1940-1941: De vervanging van vlees
Nederland voedt zich zelf
Vanaf 1940 wordt de landbouw hervormd. Mensen eten hierdoor minder vlees en vet en meer aardappelen, granen en groenten dan in de jaren dertig. Het dagelijks menu wordt daardoor gezonder. In kookboeken en voorlichtingsfolders is veel aandacht voor koken zonder vlees. De Nederlanders, die gewend zijn aan vette, vleesrijke voeding, ervaren het als een verarming.
Margarine en slaolie worden gemaakt van geïmporteerde noten en zaden. Door de oorlog stopt deze invoer en verdwijnen de producten van tafel. Melk, boter en kaas zijn er aan het begin van de oorlog nog wel. De meeste kippen worden geslacht, waardoor eieren bijna niet meer te koop zijn.
Beschikbaar
Boter, kaas, eieren en vet
- 2/3 van de kaas blijft over
- iets kleinere fles met melk
- flink stuk boter
- margarine verdwijnt
- minder reuzel
- plantaardige olie verdwijnt
- nog 1 ei
Vlees en vis
- klein stuk spek
- nog maar een klein stukje haring
- paling
- mosselen en garnalen
- kip verdwijnt
Aardappelen, granen en peulvruchten
- 4 aardappelen (ongeschild)
- iets meer peulvruchten
- de helft van de rijst
- wit brood wordt bruin brood (6 sneden)
Groente en fruit
- inheems fruit, o.a.: appel, peer
- 2 tomaten
- 4 wortelen
- bloemkool
- 2 uien
Overig
- minder suiker (ongeveer 60% blijft over)
- minder koffie en thee
- koffie- en theesurrogaten verschijnen
- minder specerijen
- minder chocolade
Wat gisteren een gerucht was, is nu waarheid geworden. Ook de aardappel is op de bon.
Voedselbonnen
Iedere legale Nederlander krijgt een persoonlijke kaart om bonnen te kunnen halen. Op de bonnen staat een nummer en wat ermee gekocht kan worden, bijvoorbeeld vlees, boter of brood. In de krant en via affiches wordt bekend gemaakt wanneer welk nummer geldig is. De winkelier moet de bonnen innemen, ordenen, tellen, opplakken en opsturen naar het distributiekantoor.

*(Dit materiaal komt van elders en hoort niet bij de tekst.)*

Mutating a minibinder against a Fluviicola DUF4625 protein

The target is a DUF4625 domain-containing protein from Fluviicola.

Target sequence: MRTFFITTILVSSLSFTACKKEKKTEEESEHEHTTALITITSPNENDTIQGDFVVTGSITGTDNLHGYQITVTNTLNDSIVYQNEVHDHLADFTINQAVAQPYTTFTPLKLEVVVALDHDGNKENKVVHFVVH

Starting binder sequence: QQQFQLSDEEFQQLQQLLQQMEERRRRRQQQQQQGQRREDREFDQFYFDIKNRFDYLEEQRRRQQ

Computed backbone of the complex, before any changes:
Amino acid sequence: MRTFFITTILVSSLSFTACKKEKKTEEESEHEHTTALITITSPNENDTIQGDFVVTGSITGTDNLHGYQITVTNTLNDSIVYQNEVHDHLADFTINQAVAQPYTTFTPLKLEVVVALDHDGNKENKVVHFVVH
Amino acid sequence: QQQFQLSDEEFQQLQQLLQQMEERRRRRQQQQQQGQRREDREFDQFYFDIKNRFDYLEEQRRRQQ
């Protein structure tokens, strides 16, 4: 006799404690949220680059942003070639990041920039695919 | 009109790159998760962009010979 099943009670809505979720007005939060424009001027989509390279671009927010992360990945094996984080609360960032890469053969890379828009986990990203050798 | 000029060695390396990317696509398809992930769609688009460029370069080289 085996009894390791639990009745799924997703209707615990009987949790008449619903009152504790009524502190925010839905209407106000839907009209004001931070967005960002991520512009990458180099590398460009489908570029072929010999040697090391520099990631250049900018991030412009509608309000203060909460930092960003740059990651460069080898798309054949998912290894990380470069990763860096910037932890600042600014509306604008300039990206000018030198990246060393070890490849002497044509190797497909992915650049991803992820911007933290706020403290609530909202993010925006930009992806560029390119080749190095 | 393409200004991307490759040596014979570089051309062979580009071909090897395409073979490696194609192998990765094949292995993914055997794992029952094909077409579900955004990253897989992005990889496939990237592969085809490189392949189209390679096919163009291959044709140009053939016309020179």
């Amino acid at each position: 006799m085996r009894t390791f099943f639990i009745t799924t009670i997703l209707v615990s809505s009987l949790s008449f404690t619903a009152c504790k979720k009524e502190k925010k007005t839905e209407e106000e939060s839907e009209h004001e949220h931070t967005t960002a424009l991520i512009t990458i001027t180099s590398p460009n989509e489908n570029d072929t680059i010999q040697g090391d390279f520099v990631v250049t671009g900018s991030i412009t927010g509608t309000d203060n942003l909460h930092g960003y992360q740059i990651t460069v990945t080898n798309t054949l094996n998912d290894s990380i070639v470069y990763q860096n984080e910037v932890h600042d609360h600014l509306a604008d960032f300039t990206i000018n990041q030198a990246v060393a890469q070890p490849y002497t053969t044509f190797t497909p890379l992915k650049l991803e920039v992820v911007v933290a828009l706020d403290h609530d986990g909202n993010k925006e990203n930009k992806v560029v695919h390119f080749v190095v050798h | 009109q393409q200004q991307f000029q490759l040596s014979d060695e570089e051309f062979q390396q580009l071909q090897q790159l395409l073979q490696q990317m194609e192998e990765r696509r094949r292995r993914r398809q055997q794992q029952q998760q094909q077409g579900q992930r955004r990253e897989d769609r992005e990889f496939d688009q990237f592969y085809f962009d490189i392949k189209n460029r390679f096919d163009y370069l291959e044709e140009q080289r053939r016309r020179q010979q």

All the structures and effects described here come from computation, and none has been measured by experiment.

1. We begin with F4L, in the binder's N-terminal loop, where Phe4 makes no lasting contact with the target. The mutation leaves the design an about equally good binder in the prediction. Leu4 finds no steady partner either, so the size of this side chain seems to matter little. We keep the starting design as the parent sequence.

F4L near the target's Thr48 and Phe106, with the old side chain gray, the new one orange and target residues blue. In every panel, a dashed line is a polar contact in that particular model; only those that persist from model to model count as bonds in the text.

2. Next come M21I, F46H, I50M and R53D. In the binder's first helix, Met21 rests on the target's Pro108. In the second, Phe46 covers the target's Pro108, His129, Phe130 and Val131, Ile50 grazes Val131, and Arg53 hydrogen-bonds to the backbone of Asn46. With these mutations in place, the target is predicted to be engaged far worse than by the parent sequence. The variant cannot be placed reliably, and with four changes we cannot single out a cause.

Dat kost veel tijd.
Kaas op de bon
In 1940 gaat kaas op de bon. Belegen kaas van de Nederlandsche Zuivelcentrale mag voor meer geld worden verkocht dan andere kazen. Deze kaas wordt voorzien van een stempel.
Door de slacht van varkens en kippen is er korte tijd veel vlees op de markt, maar daarna verdwijnt het snel uit de winkels. De Duisters nemen visserschepen in beslag en op zee mag bijna niet meer worden gevaren. De haringvangst keldert. Op het IJsselmeer varen juist meer vissers. De prijs van de schaarse vis loopt hoog op.
Verre van koosjer
Onderduikers kunnen geen bonnen halen en boodschappen doen. Het verzet pleegt overvallen op distributiekantoren om aan bonnen te komen en brengt ze naar mensen die onderduikers in huis hebben. Wie zit ondergedoken kan niet kiezen wat hij eet. De Joodse John Blom zit ondergedoken in Limburg, waar hij met de pot mee-eet: “Ook het eten smaakte goed, terwijl het zo totaal anders van aard was dan het eten thuis. Zwaar, vet en veel varkensvlees; dus verre van koosjer.”
Pas op uw bonnen!
De overheid waarschuwt: “Pas op uw bonnen als op uw geld! Bewaar ze daarom op de veiligste plaats, die U bedenken kunt.” Verloren bonnen worden niet vervangen. Het is ook een gedoe om uit te zoeken welke bon wanneer geldig is. Veel mensen maken daarom mappen of doosjes om de bonnen in te bewaren. De veertienjarige Han Gerritse doet dat eind 1940 voor zijn moeder: “Vanavond heb ik van tien luciferdoosjes een kastje gemaakt voor de distributiebonnen.”
Kookboeken
Direct aan het begin van de oorlog verschijnen talloze kookboeken met tips en recepten, vaak afgestemd op de hoeveelheden voedsel die met bonnen te koop zijn. Er staat bijvoorbeeld in hoe men vlees kan vervangen door bonen- of mosselgehakt, of hoe brandstof bespaard wordt door groenten kort te koken of rauw te eten. De kookboeken zijn een groot succes en verkopen goed.
In de rij
De huisvrouw staat vaak in de rij. Eerst om bonnen te halen en vervolgens bij de winkel. Mevrouw Huizinga-Sannes uit Den Haag komt er achter hoe belangrijk op tijd komen is: “ ’s morgens direct na het ontbijt naar de groentehal (…) om daar in de rij te staan. Het bleek dat ik er vroeger moest komen, want toen ik aan de beurt kwam kon ik alleen wat oude raapstelen krijgen.” Later schrijft ze hoe ze een familielid aflost in de rij en uiteindelijk met een volle tas groenten naar huis gaat: “Nu dan voel je je al heel voldaan al heb je er een uur op staan wachten.”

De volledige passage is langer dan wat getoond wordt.